The disease progresses very rapidly, and within an hour a star in this condition had pulled off one arm and was working on another.
Unfortunately, this disease also affects other species. My Orthasterias koehleri (rainbow star) decided to join the fun. When I arrived Wednesday morning it was intact. It dropped an arm. I went away for about 40 minutes to take care of tasks in a different building, and when I returned it had lost two more arms:
Alas, my one and only Orthasterias succumbed later in the day and was dead on Thursday. Interestingly, the disease does not seem to affect either Patiria miniata (bat stars) or Dermasterias imbricata (leather stars). In fact, the Patiria have been eating pretty well over the past week, scavenging on the carcasses of the plague victims. I don't know if eating the diseased tissue will cause problems later on.

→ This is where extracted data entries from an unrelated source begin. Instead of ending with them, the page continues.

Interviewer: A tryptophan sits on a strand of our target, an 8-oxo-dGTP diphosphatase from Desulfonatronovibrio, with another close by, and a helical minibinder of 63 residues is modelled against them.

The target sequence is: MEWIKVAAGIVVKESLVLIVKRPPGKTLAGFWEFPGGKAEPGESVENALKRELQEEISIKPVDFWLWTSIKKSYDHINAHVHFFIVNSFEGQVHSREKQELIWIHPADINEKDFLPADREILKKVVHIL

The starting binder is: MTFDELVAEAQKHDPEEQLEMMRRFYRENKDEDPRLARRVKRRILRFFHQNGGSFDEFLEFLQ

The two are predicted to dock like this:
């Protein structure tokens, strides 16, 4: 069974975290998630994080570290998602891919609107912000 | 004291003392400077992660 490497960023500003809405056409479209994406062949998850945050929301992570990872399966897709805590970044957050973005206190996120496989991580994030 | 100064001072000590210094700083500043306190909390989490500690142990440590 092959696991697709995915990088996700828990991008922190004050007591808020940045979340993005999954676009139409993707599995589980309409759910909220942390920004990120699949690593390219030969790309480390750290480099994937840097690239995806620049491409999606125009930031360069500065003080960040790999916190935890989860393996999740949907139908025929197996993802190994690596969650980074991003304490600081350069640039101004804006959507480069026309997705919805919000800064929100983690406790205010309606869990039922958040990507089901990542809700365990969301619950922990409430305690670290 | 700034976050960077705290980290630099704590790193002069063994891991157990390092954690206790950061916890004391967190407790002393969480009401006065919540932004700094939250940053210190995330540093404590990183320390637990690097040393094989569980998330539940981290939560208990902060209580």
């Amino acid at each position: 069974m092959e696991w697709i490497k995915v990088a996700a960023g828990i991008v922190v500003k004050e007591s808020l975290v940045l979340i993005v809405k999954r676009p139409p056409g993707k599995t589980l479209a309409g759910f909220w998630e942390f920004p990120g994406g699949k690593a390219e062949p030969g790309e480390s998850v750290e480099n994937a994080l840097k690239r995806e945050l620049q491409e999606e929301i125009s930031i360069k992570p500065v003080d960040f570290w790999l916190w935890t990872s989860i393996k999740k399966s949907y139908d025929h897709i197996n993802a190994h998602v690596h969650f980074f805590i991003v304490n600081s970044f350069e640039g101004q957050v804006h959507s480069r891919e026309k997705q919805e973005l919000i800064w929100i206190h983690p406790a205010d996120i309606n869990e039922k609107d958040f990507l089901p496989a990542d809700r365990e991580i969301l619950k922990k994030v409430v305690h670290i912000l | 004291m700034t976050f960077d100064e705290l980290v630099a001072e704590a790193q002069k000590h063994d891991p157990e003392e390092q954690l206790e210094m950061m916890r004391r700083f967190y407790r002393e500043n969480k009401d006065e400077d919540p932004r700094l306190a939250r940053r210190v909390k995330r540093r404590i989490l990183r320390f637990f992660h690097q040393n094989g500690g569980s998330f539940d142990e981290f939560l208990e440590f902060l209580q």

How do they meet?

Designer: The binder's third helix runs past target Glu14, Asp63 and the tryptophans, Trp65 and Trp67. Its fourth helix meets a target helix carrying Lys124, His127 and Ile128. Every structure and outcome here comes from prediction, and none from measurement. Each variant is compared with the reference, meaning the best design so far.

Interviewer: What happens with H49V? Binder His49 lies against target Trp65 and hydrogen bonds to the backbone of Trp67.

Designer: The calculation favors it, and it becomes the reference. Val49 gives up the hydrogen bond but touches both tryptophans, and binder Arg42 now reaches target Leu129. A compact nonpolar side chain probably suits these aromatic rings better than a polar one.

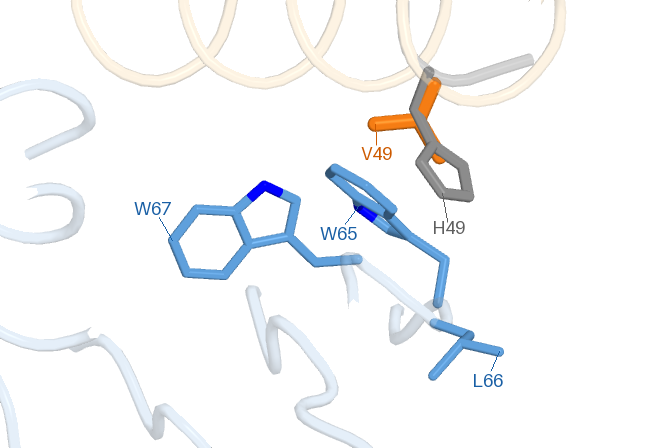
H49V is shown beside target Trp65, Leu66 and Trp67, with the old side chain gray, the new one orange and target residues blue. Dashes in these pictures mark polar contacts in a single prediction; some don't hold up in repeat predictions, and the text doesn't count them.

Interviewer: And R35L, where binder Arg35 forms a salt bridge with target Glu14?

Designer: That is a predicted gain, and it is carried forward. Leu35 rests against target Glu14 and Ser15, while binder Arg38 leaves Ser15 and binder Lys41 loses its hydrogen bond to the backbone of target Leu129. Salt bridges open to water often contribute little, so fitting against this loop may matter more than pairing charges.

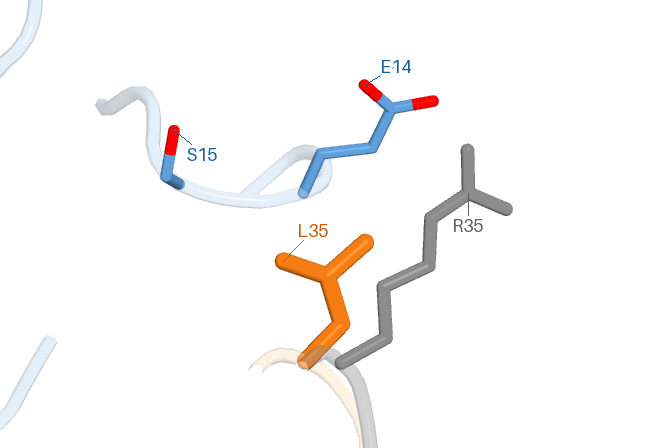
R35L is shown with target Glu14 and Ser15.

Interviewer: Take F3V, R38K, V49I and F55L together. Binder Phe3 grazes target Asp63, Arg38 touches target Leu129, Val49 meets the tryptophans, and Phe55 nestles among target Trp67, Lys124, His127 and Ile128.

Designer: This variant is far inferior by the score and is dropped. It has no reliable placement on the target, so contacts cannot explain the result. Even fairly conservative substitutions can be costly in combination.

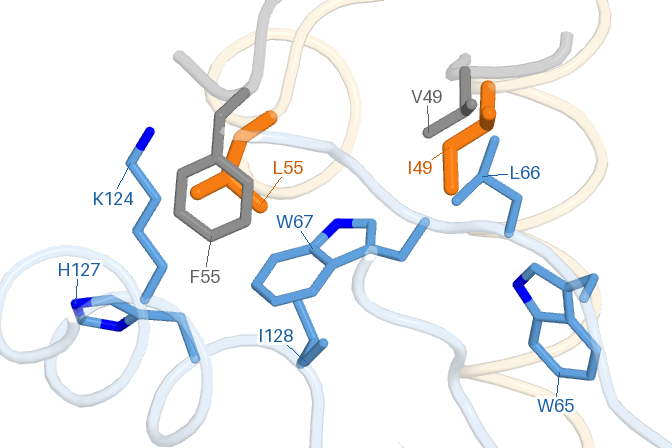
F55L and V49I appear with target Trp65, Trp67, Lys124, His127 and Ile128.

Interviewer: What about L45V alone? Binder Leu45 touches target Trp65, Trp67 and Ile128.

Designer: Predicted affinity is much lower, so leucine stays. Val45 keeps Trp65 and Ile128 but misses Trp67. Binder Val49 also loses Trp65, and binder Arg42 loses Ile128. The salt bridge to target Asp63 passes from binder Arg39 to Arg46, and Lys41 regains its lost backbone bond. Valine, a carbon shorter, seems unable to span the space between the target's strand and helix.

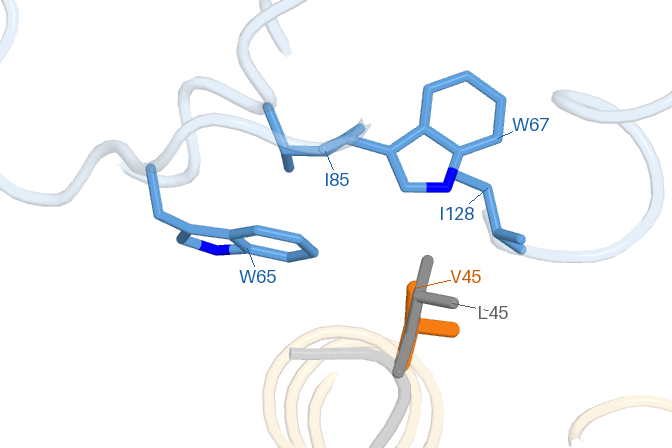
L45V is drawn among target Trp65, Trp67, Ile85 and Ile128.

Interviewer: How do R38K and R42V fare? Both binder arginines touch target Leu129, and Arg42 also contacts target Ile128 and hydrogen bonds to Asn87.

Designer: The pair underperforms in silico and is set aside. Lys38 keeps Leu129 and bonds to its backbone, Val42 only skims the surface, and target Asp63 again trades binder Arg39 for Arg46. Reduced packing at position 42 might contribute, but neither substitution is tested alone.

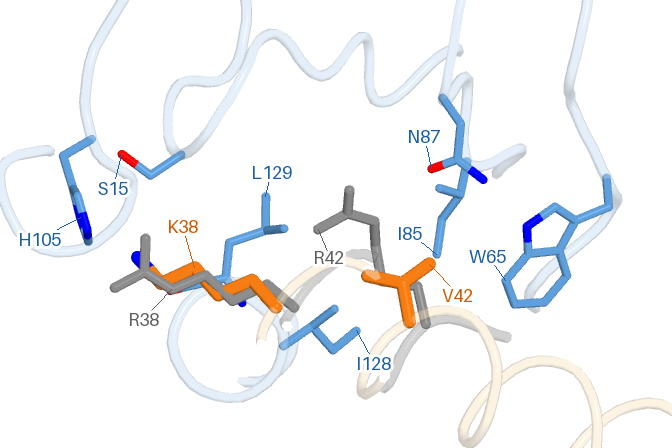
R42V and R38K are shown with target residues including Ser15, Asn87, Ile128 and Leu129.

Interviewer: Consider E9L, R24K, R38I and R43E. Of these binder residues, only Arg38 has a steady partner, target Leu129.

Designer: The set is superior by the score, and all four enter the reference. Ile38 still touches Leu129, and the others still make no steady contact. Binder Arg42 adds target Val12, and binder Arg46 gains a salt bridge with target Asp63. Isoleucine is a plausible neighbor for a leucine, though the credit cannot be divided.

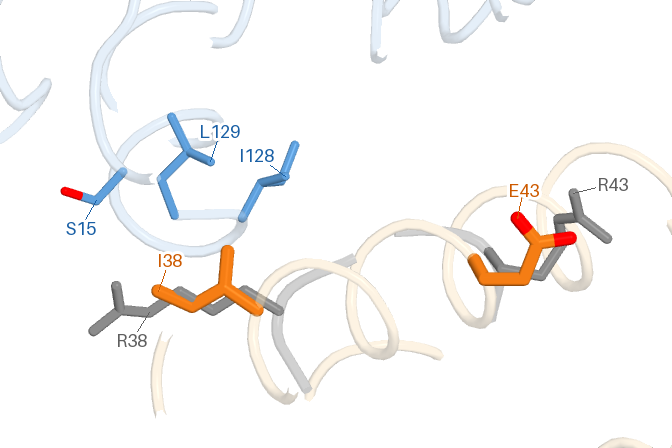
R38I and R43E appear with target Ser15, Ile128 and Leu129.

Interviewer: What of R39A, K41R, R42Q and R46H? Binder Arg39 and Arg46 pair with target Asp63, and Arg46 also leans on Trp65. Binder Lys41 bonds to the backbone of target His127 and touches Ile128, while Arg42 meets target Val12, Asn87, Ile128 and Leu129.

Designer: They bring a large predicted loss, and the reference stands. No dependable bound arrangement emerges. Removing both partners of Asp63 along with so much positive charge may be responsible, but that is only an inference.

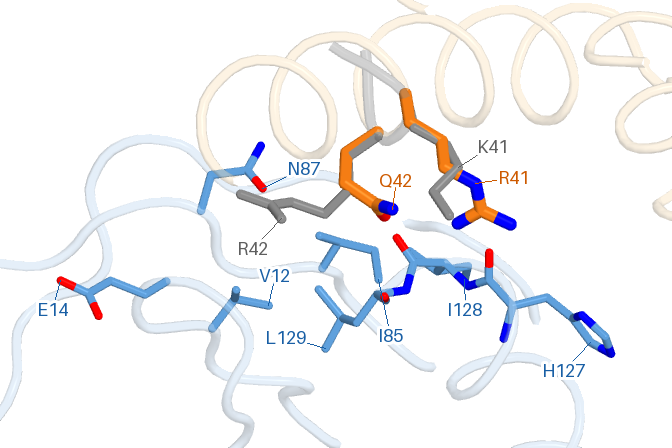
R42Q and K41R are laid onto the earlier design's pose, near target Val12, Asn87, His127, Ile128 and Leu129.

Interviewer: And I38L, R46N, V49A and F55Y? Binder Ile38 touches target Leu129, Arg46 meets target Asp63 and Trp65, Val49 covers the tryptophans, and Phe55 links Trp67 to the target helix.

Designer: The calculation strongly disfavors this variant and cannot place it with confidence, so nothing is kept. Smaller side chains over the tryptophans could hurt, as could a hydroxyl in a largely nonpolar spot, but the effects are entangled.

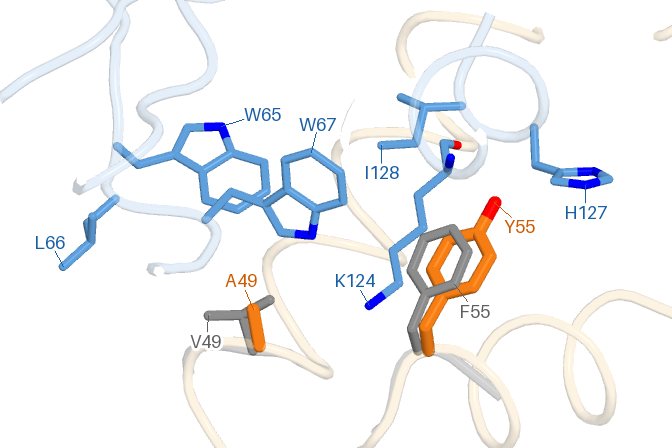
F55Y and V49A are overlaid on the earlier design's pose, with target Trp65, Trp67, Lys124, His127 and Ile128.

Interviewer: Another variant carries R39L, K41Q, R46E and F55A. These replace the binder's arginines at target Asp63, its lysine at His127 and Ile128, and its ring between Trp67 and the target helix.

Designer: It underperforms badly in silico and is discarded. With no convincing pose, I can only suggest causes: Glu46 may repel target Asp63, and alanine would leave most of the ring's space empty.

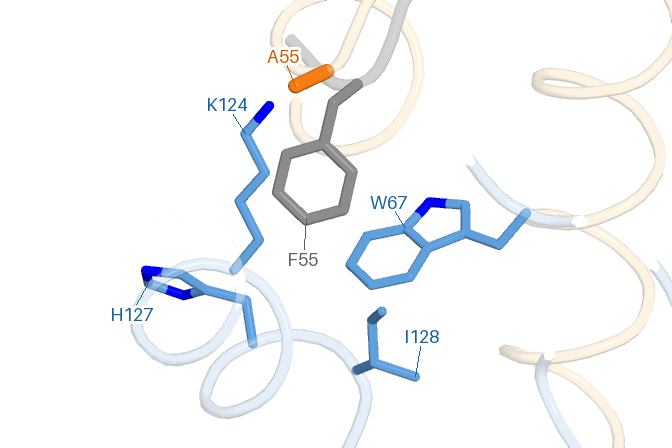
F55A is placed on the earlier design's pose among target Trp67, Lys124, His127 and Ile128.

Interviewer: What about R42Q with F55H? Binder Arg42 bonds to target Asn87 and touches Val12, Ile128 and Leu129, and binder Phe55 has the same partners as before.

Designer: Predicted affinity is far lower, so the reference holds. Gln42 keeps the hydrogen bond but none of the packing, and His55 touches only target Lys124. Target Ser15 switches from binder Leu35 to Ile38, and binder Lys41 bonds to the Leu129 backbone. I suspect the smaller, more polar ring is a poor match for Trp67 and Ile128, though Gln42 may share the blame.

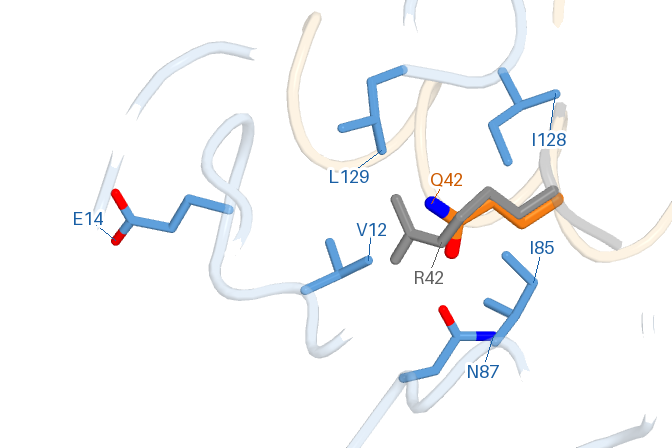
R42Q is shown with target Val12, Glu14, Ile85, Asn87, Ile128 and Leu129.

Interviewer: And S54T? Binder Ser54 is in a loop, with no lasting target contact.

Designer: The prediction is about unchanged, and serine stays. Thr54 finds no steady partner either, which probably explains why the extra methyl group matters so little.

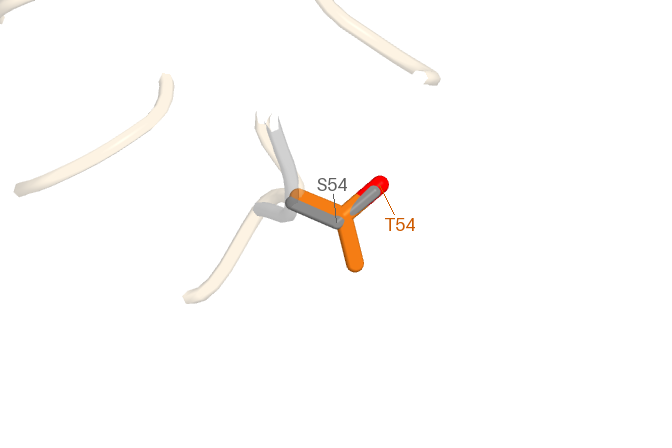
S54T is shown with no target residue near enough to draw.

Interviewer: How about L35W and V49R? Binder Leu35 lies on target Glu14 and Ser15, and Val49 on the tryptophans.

On Friday I lost two more Pisasters and isolated the Patiria and Dermasterias into tanks. A colleague of mine calls this the Molokai treatment, and I probably should have done it sooner, but I figured that at this point all the stars in the table were exposed to whatever pathogen is causing this disease so at that point why bother? However, I will need to sequester the healthy stars in order to disinfect the table once the disease has run its course, so into tanks they went.
After checking on the stars Saturday morning I am cautiously optimistic that the plague may have run its course. One more Pisaster, that was looking sickly the day before, had died, but my last two appeared healthy. Their arms were not curly, I didn't see any interambulacral stretching, and they felt nice and hard when I poked at them. All of these are good signs, but I will continue to keep close watch on them. If they make it to Monday we just might be out of the woods.
As of today, one week after I noticed the first severe symptoms, I have lost 80% of my Pisaster collection. To put that in to context, this mortality rate is every bit as bad as some villages that were virtually wiped out by the medieval Black Death.